“哦,那也送送我吧。”他难得跟她开玩笑,她便欣然同意陪着他走回车站。

“最近怎么样?”他寻找着站牌上的线路,背对着她,又不像一个单纯客套的问题。

“很忙。”

“忙什么?”

“嗯…”她认真考虑了一下,“学习…生活…还有…”

他回过头,对她下面的词很好奇。

“还有…工作…”她拖了很长的尾音,有些调皮。

他耸耸肩,回去继续寻找公车线路。

“那你呢?”普华问。

“我?”纪安永转过身,推了推镜框,“我在…调整吧…”

“调整什么?”

他靠在广告栏下面,抱着手臂摸了摸下巴,“怎么说呢…成绩刚下来那阵,总要有个接受的过程。心态上要变,处事要变,做人的目标准则也要变!”

她本意里,是不想说这些令人沮丧的话题。

“没关系,我现在不介意谈高考的事,没考好就是没考好!”纪安永坦然的提起旧事,比普华想的轻松很多,“也好,经历点坎坷,说不定是独辟蹊径呢?”

“…”

“第一志愿落榜了,本来打算重考的,家里又不希望那么孤注一掷,所以去了邮电,就在你隔壁。”纪安永解答了普华心里的疑惑,“不用替我惋惜,现在看来也很好,很充实,很忙碌,每天忙着…”他也做出思考的样子,“拆机器和装机器!”

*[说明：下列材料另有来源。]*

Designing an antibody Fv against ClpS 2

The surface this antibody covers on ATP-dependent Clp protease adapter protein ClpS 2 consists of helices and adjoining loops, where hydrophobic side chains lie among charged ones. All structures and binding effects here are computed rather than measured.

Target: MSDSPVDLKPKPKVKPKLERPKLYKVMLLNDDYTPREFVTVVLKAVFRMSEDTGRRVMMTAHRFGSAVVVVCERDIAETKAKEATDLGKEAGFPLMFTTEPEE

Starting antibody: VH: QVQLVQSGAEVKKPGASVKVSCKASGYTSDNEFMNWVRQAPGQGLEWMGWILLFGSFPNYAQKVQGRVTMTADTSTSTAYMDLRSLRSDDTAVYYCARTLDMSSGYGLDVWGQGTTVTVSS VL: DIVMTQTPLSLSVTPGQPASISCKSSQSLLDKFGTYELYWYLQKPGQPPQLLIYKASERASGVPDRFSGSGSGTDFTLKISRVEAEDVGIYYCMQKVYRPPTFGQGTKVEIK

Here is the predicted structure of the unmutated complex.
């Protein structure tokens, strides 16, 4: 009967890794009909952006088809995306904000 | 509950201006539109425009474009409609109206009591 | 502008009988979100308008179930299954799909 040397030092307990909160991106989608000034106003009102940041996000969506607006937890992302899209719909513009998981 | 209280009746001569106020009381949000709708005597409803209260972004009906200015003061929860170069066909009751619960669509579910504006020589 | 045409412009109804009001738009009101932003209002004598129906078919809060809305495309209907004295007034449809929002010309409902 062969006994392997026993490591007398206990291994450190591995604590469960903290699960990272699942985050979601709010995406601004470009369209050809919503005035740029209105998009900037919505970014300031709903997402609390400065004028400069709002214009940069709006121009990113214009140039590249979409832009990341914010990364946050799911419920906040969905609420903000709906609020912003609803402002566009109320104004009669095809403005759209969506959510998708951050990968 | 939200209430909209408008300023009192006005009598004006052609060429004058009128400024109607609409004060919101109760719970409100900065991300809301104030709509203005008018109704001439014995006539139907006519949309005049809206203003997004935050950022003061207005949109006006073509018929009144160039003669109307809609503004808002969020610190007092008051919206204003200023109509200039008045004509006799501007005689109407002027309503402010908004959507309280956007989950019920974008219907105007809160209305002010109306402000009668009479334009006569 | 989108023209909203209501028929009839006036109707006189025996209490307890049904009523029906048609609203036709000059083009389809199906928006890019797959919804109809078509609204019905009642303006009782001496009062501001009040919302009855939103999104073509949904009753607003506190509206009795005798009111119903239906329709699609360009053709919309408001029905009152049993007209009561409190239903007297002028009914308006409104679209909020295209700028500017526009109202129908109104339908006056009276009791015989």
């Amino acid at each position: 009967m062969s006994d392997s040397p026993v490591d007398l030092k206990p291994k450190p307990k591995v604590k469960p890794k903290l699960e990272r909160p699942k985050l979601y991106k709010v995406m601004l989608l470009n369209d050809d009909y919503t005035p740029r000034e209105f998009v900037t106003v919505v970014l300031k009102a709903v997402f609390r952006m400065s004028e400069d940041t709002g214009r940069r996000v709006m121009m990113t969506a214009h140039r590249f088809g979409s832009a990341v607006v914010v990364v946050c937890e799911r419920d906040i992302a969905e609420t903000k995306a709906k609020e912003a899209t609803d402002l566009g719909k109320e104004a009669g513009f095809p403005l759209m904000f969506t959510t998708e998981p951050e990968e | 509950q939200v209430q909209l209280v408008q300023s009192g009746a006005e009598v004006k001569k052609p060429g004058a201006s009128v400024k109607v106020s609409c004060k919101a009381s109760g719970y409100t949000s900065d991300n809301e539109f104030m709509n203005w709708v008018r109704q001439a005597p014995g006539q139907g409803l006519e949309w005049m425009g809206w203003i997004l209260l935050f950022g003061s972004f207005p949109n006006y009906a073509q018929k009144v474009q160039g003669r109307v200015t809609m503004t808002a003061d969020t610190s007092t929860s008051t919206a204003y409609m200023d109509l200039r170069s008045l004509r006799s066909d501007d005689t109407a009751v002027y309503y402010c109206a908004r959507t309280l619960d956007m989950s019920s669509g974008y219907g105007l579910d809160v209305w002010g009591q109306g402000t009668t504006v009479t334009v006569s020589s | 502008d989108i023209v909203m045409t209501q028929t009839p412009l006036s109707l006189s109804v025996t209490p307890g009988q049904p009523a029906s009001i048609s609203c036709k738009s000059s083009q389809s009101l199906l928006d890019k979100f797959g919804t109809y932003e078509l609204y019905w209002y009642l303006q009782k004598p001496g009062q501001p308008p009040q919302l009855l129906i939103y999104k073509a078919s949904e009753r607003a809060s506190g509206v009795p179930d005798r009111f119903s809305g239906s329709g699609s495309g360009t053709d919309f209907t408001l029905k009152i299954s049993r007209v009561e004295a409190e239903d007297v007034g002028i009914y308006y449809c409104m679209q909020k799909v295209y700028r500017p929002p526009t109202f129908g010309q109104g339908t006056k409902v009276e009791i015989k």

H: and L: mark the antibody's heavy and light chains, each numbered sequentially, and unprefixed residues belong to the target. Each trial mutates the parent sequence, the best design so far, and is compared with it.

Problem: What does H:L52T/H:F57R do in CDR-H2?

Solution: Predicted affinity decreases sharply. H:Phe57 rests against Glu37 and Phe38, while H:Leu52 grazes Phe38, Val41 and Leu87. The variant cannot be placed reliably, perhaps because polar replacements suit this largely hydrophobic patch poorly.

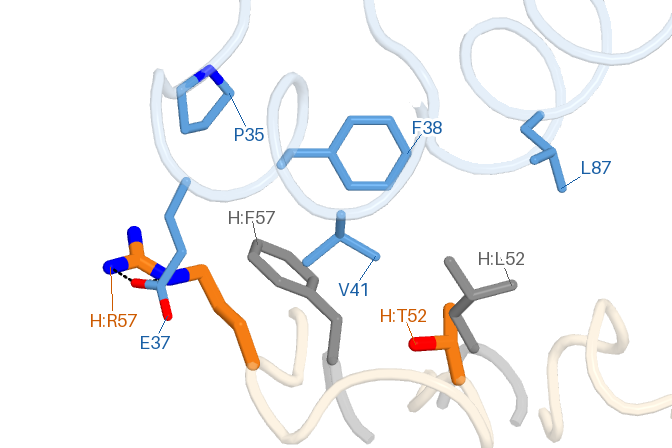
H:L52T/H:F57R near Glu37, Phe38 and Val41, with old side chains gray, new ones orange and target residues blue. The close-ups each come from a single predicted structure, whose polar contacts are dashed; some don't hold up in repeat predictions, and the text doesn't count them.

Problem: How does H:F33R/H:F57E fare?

见到他如此乐观向上,普华欣然点头,由衷为纪安永高兴。

“这样真的挺好。”

“嗯。”

车久久不来,纪安永看看手表,提议,“我陪你走回去?”

“不用,不远。”普华婉言谢绝,对眼前这个纪安永很放心了,她觉得自己也跟着振奋了一些,“我自己回去就行。”

“那你去吧,一会儿天就黑了。”

“好。”

他陪着她走回过街路口,帮她按了灯,目送她安全过街,站在刚刚他站过的地方。

他们挥手告别,没有说再见。

普华走远了,回头向车站的方向张望。纪安永站在下面,又对她挥了挥手。她已看不清他的表情,但想象着,还是感觉和煦温暖如沐春风。

回不到过去也好,回去的话,她不能如此坦然的面对他,面对那段感情。

路灯渐次亮了,普华沿着街道欣赏着一家家的橱窗,走得很慢。这条街上婚纱店摄影楼很多,有几家的新人正在摄影师安排下摆着姿势取夜景,普华也站在围观的路人后面看。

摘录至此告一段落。